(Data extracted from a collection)
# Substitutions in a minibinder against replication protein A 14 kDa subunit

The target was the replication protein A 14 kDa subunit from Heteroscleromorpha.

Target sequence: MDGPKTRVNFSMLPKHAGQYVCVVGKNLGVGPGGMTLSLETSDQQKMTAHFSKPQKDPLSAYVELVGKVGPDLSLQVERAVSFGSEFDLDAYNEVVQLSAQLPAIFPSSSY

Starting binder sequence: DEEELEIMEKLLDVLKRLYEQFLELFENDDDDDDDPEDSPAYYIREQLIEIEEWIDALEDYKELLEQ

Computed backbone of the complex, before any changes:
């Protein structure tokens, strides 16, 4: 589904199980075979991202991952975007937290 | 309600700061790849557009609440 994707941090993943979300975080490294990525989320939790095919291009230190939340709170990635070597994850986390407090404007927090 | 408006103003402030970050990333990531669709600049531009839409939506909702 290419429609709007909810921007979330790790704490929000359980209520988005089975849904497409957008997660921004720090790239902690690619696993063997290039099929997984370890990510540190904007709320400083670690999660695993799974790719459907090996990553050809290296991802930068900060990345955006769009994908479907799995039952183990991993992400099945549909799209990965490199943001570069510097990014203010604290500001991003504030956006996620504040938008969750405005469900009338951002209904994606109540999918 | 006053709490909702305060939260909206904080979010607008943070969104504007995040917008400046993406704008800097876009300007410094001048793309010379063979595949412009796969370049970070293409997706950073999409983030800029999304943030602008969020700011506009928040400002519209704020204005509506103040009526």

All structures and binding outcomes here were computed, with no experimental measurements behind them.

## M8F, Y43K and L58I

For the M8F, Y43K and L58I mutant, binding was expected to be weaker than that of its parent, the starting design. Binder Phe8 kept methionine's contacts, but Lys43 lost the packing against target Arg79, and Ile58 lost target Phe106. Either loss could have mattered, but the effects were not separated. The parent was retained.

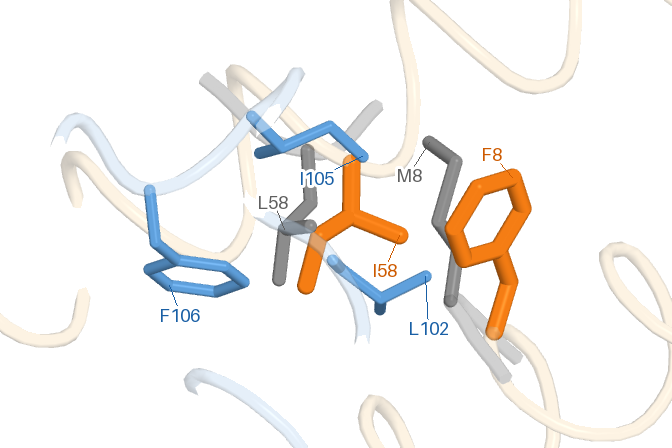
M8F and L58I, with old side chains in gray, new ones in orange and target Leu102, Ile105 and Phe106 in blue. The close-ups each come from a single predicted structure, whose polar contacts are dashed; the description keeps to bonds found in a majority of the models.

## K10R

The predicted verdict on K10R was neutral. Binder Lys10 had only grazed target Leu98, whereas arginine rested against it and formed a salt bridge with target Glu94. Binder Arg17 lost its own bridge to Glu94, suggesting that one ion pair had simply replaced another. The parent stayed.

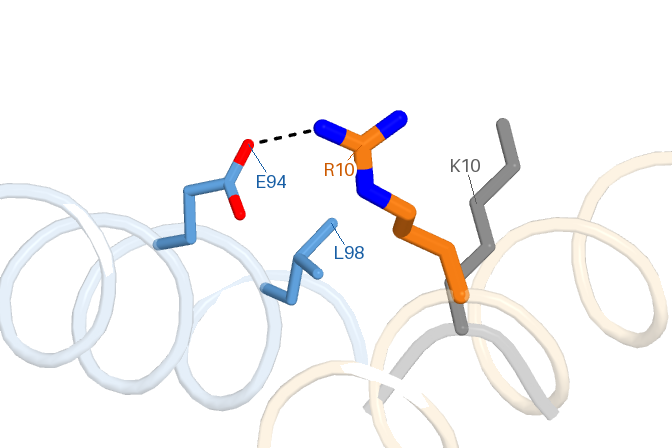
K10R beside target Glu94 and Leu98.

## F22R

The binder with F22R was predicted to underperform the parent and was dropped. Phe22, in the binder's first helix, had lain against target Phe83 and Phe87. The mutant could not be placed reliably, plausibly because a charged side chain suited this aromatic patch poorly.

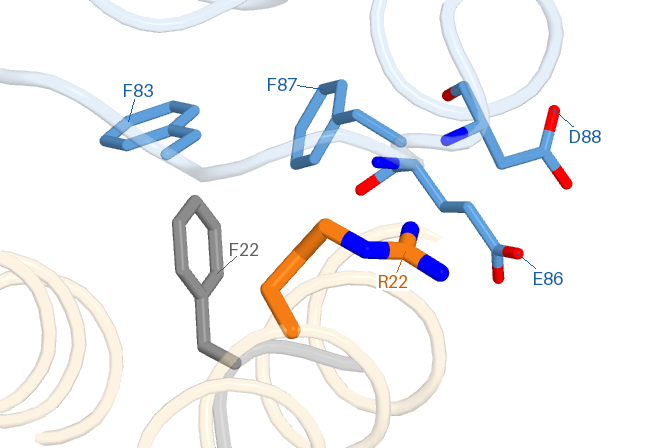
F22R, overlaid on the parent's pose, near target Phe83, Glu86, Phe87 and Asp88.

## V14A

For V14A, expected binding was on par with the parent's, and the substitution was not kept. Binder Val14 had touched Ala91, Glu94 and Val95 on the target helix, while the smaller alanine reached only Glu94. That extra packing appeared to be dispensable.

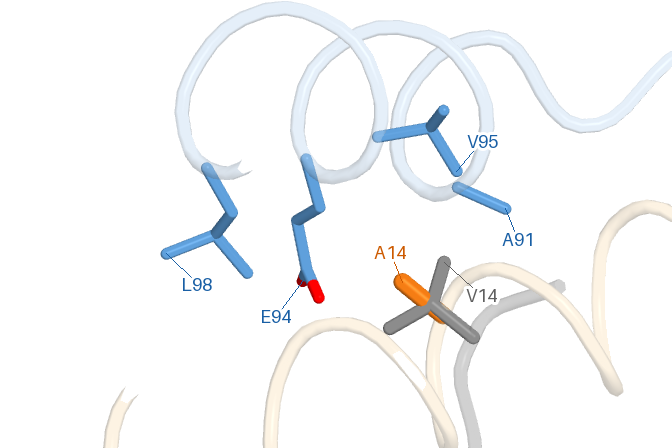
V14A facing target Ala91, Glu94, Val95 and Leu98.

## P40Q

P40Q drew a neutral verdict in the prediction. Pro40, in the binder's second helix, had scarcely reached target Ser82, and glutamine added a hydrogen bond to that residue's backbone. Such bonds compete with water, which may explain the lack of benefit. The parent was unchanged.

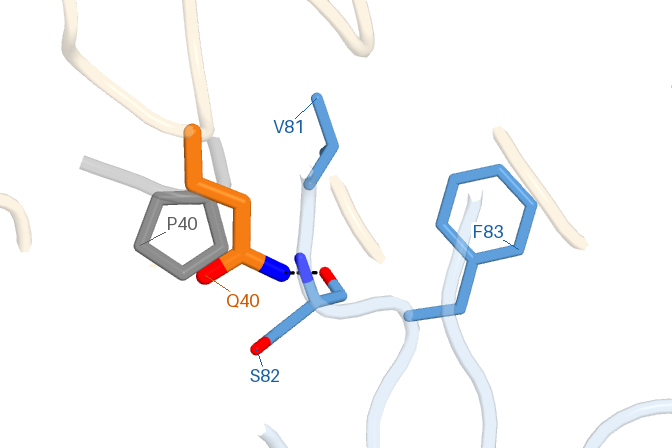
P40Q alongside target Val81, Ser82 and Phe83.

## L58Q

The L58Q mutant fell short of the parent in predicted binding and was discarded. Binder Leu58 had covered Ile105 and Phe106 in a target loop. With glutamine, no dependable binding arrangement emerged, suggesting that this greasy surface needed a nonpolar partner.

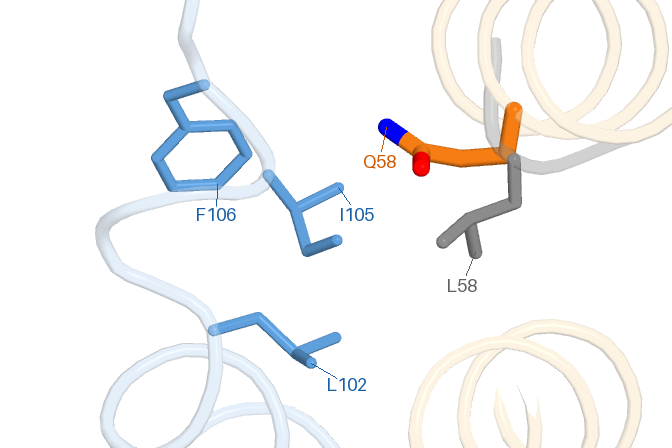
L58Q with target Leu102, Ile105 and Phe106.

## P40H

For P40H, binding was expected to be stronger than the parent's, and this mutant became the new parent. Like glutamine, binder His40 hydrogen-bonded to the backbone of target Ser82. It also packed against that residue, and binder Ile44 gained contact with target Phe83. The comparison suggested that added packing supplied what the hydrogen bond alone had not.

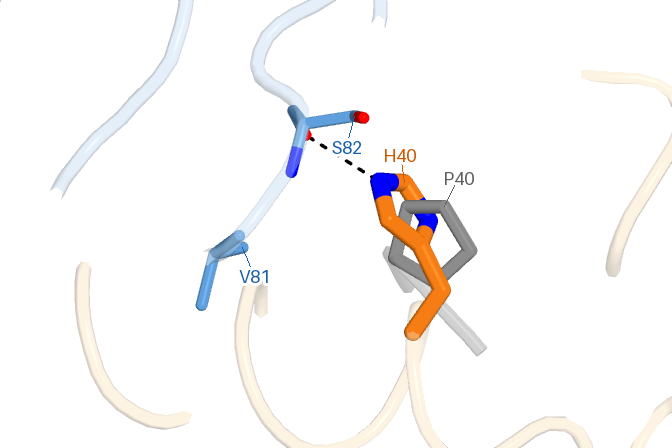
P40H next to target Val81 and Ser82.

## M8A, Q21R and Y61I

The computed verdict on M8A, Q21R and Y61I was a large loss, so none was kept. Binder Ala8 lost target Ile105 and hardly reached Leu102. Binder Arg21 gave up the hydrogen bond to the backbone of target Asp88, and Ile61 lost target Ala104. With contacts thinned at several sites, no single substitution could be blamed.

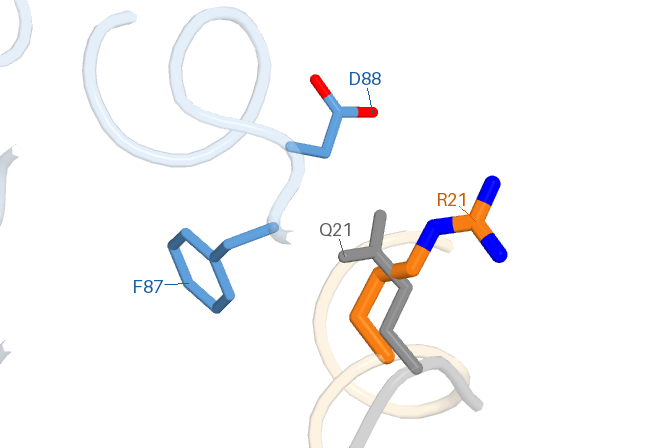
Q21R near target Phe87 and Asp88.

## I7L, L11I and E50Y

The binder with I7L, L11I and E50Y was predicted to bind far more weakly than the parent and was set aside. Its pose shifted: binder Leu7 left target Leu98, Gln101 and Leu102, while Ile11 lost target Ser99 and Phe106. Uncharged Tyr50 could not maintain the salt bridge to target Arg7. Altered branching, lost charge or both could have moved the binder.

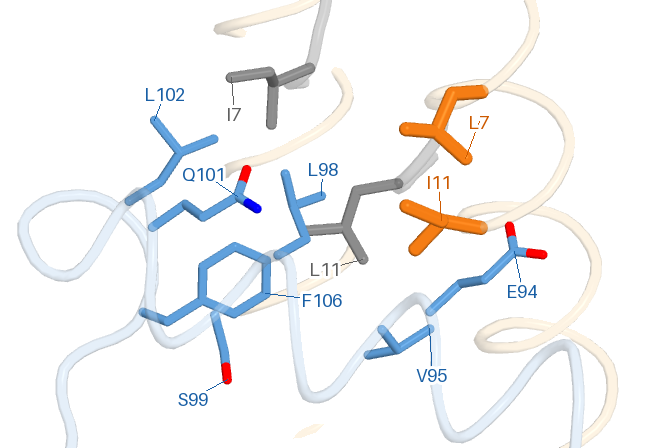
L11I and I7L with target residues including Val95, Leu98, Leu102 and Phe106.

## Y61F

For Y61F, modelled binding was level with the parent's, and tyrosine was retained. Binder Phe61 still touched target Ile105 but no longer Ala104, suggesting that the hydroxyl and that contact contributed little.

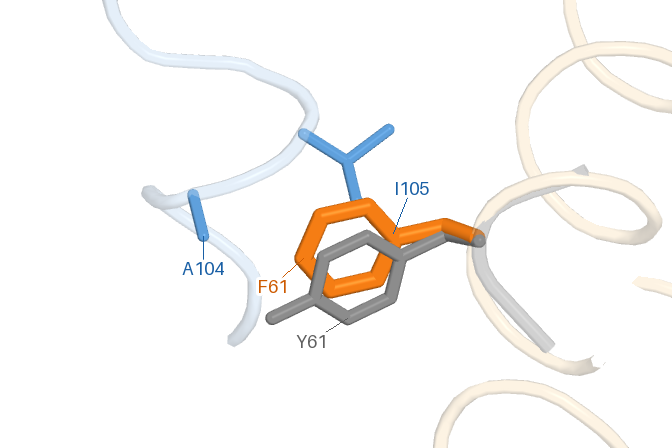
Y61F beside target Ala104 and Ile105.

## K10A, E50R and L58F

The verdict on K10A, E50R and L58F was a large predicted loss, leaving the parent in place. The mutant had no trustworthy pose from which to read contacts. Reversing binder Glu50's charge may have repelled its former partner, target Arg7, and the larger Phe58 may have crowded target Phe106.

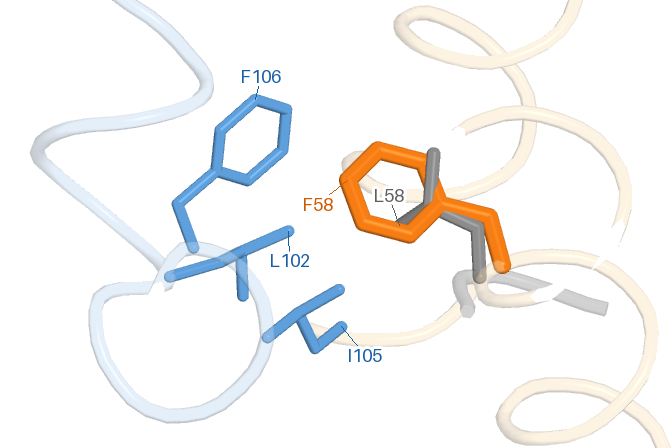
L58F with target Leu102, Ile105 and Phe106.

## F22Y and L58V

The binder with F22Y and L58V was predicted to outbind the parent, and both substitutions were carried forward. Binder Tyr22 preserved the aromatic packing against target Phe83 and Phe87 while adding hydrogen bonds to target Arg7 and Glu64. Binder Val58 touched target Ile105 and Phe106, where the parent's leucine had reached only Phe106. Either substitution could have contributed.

## Problem to solve
Scan the data above for the word "mutant" and report every line where it is found.

## Answer box
For the M8F, Y43K and L58I mutant, binding was expected to be weaker than that of its parent, the starting design. Binder Phe8 kept methionine's contacts, but Lys43 lost the packing against target Arg79, and Ile58 lost target Phe106. Either loss could have mattered, but the effects were not separated. The parent was retained.
The binder with F22R was predicted to underperform the parent and was dropped. Phe22, in the binder's first helix, had lain against target Phe83 and Phe87. The mutant could not be placed reliably, plausibly because a charged side chain suited this aromatic patch poorly.
The L58Q mutant fell short of the parent in predicted binding and was discarded. Binder Leu58 had covered Ile105 and Phe106 in a target loop. With glutamine, no dependable binding arrangement emerged, suggesting that this greasy surface needed a nonpolar partner.
For P40H, binding was expected to be stronger than the parent's, and this mutant became the new parent. Like glutamine, binder His40 hydrogen-bonded to the backbone of target Ser82. It also packed against that residue, and binder Ile44 gained contact with target Phe83. The comparison suggested that added packing supplied what the hydrogen bond alone had not.
The verdict on K10A, E50R and L58F was a large predicted loss, leaving the parent in place. The mutant had no trustworthy pose from which to read contacts. Reversing binder Glu50's charge may have repelled its former partner, target Arg7, and the larger Phe58 may have crowded target Phe106.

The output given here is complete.